● **Task to complete**
Scanning the entries below, copy every line that contains the word "each".
▽
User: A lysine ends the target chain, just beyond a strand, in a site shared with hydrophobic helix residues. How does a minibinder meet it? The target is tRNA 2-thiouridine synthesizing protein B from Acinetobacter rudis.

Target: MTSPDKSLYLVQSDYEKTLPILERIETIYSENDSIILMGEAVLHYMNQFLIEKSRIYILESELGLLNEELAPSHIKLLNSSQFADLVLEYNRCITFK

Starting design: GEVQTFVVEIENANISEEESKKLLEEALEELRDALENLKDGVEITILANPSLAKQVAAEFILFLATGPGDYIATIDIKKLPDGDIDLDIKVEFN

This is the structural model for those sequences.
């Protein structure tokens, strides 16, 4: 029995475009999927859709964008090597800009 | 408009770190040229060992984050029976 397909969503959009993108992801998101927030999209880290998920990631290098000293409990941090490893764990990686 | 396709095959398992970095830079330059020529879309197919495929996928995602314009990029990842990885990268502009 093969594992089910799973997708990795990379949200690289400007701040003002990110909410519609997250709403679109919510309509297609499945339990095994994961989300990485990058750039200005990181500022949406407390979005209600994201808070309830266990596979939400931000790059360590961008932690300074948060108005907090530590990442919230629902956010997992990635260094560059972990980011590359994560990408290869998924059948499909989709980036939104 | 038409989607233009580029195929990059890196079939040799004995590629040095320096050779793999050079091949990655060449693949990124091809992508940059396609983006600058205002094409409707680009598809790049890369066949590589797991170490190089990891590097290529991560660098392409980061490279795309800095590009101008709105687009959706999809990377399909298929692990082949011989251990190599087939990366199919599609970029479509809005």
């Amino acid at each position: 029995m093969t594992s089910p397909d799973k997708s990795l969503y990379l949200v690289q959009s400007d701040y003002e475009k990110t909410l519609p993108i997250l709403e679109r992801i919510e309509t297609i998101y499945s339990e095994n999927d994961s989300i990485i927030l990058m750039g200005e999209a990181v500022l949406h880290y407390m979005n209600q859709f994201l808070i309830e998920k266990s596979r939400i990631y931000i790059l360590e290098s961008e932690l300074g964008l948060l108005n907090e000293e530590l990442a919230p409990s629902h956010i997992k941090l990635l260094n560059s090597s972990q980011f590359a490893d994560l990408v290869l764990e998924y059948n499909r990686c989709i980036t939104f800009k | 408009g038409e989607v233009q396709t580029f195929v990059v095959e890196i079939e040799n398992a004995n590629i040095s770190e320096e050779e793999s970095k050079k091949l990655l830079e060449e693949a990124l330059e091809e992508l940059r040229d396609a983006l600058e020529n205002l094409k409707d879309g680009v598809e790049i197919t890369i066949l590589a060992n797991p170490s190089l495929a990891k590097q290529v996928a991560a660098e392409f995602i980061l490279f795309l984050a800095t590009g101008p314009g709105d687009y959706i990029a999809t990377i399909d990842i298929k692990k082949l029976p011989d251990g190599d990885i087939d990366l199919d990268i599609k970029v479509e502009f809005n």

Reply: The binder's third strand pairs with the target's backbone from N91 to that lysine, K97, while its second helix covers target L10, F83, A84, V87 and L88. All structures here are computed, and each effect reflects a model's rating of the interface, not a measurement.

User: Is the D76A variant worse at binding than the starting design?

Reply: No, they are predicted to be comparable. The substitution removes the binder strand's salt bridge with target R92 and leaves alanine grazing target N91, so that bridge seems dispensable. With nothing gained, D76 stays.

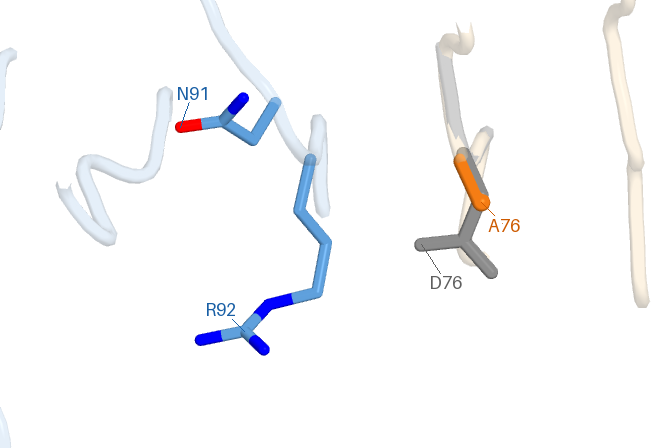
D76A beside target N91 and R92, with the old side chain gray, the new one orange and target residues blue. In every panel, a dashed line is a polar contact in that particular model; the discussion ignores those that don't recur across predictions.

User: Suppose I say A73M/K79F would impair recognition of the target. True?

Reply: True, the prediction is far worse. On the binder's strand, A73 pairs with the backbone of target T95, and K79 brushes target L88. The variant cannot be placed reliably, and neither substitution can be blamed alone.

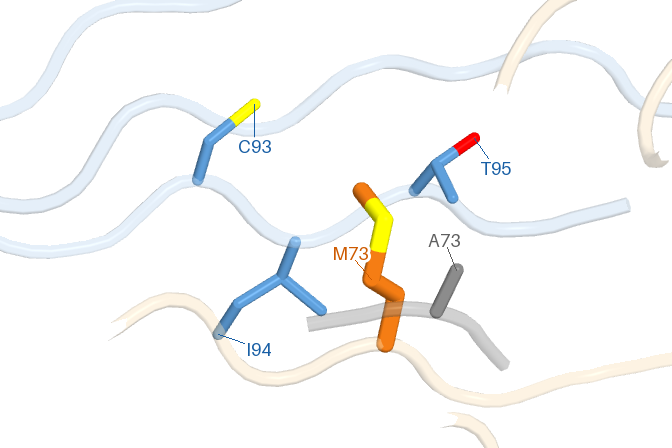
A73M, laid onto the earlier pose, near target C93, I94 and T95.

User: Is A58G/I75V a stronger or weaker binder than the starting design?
△
● **Problem solution**
């Amino acid at each position: 029995m093969t594992s089910p397909d799973k997708s990795l969503y990379l949200v690289q959009s400007d701040y003002e475009k990110t909410l519609p993108i997250l709403e679109r992801i919510e309509t297609i998101y499945s339990e095994n999927d994961s989300i990485i927030l990058m750039g200005e999209a990181v500022l949406h880290y407390m979005n209600q859709f994201l808070i309830e998920k266990s596979r939400i990631y931000i790059l360590e290098s961008e932690l300074g964008l948060l108005n907090e000293e530590l990442a919230p409990s629902h956010i997992k941090l990635l260094n560059s090597s972990q980011f590359a490893d994560l990408v290869l764990e998924y059948n499909r990686c989709i980036t939104f800009k | 408009g038409e989607v233009q396709t580029f195929v990059v095959e890196i079939e040799n398992a004995n590629i040095s770190e320096e050779e793999s970095k050079k091949l990655l830079e060449e693949a990124l330059e091809e992508l940059r040229d396609a983006l600058e020529n205002l094409k409707d879309g680009v598809e790049i197919t890369i066949l590589a060992n797991p170490s190089l495929a990891k590097q290529v996928a991560a660098e392409f995602i980061l490279f795309l984050a800095t590009g101008p314009g709105d687009y959706i990029a999809t990377i399909d990842i298929k692990k082949l029976p011989d251990g190599d990885i087939d990366l199919d990268i599609k970029v479509e502009f809005n």
Reply: The binder's third strand pairs with the target's backbone from N91 to that lysine, K97, while its second helix covers target L10, F83, A84, V87 and L88. All structures here are computed, and each effect reflects a model's rating of the interface, not a measurement.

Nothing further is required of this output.